Short-term extensions and patches are problematic when it comes to investment in health centers. Constant debate and unpredictability will prove corrosive, undermining the stability of the sector, provoking partners and investors to reduce capital investment, and eroding the health center landscape when it is needed most. While uncertainty is always bad for investment, it is especially harmful to the health of Americans.
Chair, Lenders Coalition for Community Health Centers
Members of the Lenders Coalition for Community Health Centers:
Boston Community Capital
Capital Impact Partners
Community Reinvestment Fund, USA
CSH (Corporation for Supportive Housing)
Enterprise Community Loan Fund, Inc.
Florida Community Loan Fund
Forward Community Investment
Hope Enterprise Corporation
Local Initiatives Support Corporation
Low Income Investment Fund
Mercy Loan Fund
Nonprofit Finance Fund
National Development Council
Northern California Community Loan Fund
Opportunity Finance Network
Partners for the Common Good
Primary Care Development Corporation (PCDC)
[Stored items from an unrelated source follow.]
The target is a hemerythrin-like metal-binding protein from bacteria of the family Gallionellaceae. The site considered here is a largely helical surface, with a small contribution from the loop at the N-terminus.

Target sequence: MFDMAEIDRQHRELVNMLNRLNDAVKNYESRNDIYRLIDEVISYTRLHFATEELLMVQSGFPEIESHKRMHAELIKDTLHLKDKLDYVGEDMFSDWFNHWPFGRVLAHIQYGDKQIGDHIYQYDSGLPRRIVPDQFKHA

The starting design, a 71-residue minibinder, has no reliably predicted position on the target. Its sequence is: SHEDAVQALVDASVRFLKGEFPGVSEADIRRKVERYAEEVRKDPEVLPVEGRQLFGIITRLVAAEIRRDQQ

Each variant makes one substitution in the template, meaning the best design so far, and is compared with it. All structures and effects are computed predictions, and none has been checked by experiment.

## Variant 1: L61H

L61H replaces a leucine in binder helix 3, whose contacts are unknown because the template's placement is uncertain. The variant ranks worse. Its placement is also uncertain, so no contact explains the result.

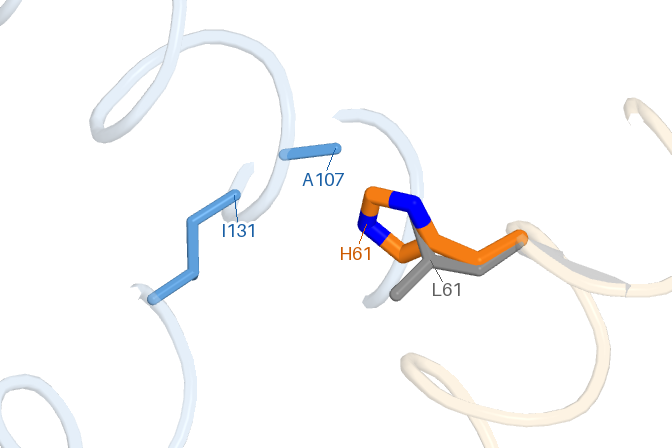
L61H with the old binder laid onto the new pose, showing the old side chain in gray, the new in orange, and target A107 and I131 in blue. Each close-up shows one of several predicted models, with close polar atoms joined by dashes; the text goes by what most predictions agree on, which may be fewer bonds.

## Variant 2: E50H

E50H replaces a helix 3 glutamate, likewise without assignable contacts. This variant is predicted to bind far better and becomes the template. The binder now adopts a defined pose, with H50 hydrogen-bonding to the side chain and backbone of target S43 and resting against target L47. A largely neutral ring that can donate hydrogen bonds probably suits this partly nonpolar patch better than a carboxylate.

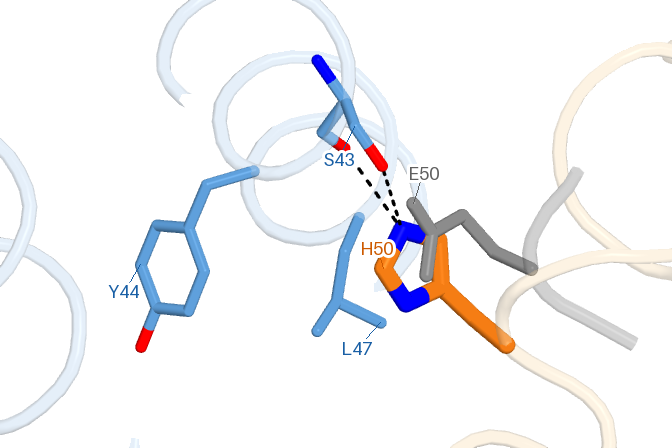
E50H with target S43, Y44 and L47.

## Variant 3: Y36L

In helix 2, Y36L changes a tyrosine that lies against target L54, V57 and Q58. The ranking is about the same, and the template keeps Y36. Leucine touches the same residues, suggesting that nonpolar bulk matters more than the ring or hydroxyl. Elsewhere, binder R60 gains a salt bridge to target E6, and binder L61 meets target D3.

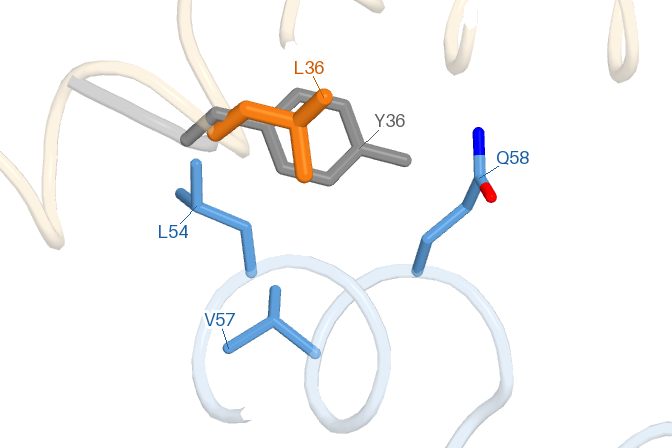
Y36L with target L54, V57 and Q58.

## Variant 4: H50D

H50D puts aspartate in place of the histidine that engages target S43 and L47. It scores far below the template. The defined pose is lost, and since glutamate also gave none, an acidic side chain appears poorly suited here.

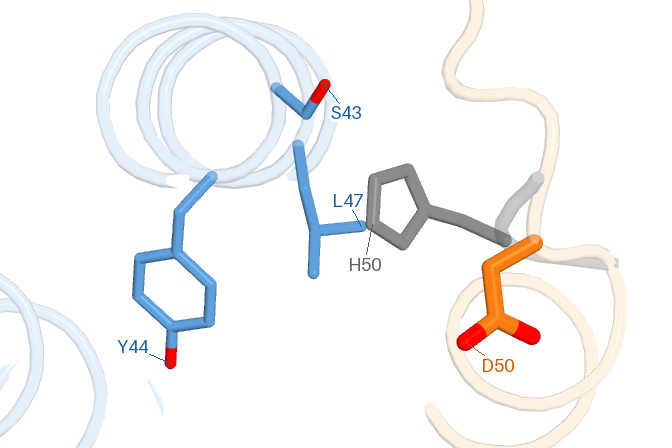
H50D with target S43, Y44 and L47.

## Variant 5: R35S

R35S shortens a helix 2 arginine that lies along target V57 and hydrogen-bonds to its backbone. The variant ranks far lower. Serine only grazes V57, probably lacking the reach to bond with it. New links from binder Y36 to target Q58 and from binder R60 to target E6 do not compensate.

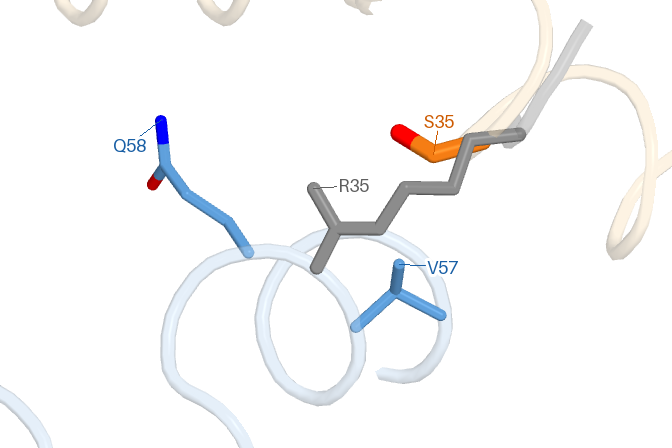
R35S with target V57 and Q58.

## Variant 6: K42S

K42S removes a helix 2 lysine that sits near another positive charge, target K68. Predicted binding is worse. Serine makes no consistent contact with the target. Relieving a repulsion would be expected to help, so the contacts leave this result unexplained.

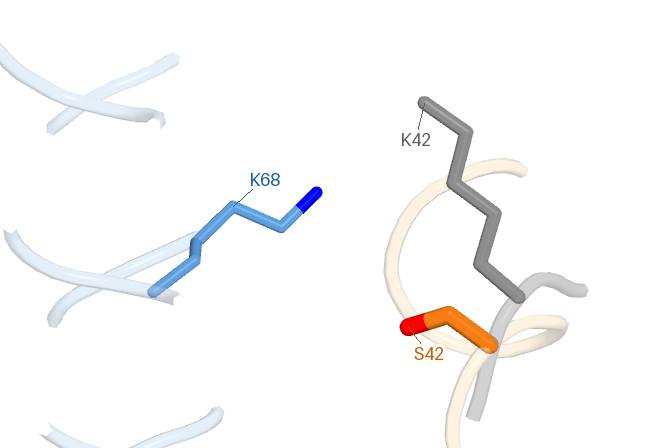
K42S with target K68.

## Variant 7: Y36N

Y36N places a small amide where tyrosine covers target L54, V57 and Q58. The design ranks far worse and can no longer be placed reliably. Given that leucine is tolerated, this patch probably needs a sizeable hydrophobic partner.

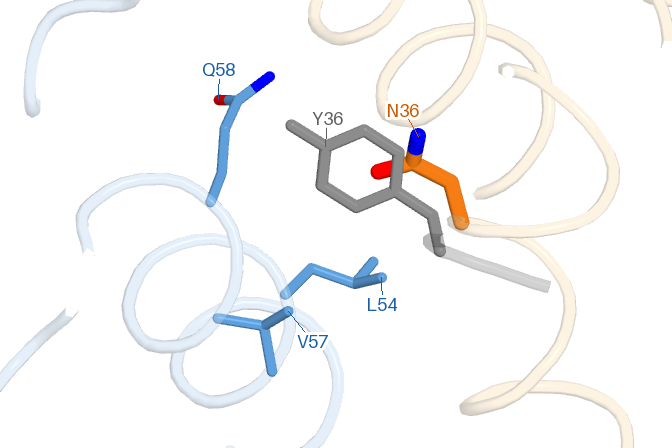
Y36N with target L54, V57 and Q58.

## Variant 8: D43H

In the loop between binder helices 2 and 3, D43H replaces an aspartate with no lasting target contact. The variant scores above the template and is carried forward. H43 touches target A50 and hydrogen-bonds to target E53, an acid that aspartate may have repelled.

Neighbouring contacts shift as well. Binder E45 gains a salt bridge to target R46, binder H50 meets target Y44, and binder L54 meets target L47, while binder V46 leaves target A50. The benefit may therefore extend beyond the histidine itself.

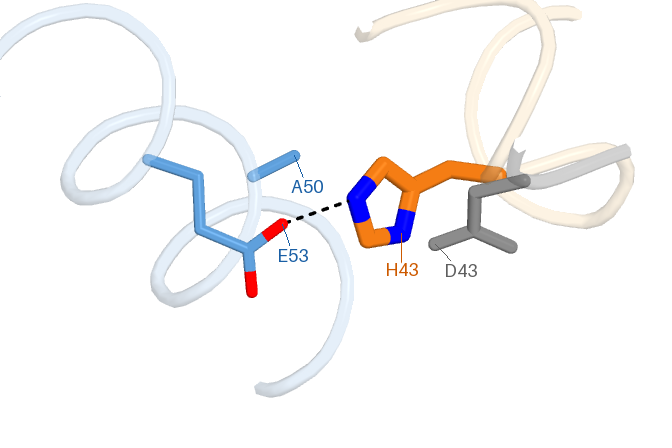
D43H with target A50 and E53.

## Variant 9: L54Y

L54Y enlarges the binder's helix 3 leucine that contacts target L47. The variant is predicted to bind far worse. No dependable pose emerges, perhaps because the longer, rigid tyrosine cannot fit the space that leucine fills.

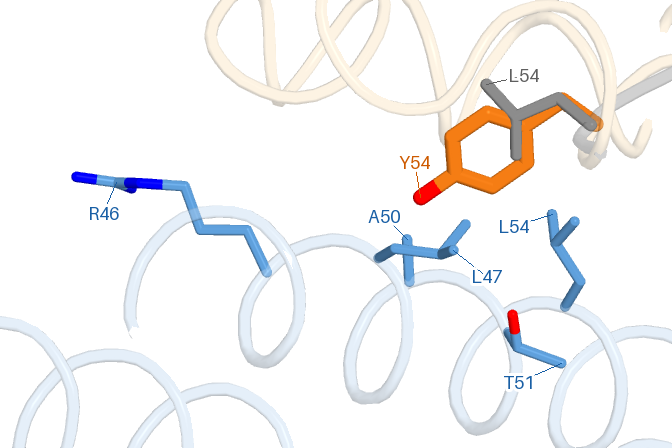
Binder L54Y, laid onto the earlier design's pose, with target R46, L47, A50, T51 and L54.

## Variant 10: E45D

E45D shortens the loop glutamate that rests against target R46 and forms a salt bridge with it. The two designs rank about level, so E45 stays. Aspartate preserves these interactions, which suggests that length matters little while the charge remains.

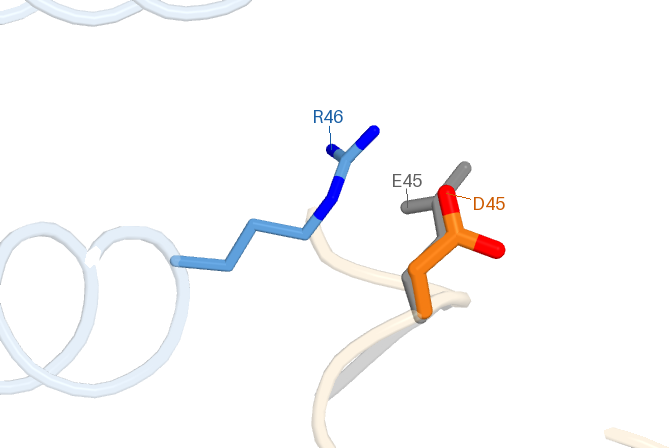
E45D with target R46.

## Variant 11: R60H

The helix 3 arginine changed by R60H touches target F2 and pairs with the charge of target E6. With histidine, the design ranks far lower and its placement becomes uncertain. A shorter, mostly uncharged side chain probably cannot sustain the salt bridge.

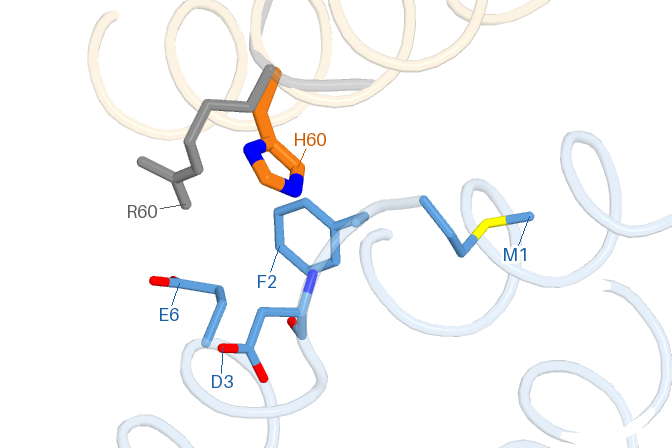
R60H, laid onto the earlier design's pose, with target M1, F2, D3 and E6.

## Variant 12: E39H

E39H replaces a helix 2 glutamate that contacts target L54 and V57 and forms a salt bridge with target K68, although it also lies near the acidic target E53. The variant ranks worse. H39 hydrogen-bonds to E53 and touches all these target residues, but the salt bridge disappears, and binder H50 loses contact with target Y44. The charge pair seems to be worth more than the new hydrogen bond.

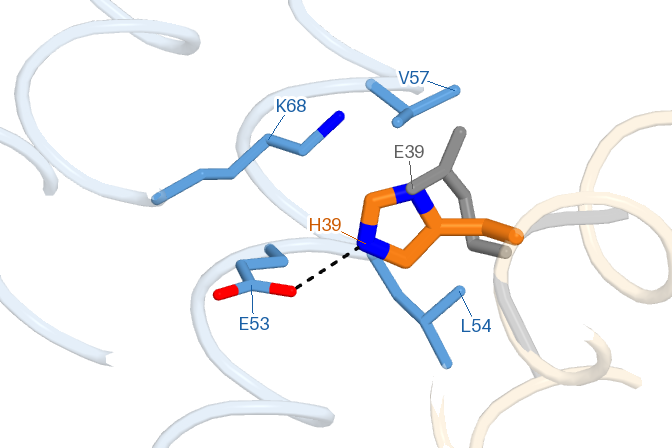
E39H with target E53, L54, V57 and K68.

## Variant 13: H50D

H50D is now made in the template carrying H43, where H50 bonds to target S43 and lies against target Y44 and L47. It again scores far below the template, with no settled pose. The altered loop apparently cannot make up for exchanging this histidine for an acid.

Rural Community Assistance Corporation
South Carolina Community Loan Fund
The Reinvestment Fund
Vital Healthcare Capital
About the Lenders Coalition for Community Health Centers
Launched in 2013, the Lenders Coalition for Community Health Centers (LCCHC) is a coalition of 25 community development financial institutions (CDFIs) involved in community health center lending whose main goal is to advocate for resources and policies that will strengthen health centers’ access to capital and CDFIs’ ability to finance community health center growth. Since 1996, the members of our coalition have provided $2 billion in investments to FQHCs in approximately 40 states through nearly 1,000 loans and New Markets Tax Credit financing. LCCHC member-financed projects serve more than 3.3 million patients annually. Using tools including flexible capital to address the unique needs of these critical safety net providers, filling gaps in the capital stack, and leveraging public funds, we are working to build healthy communities and increase access to high quality health care.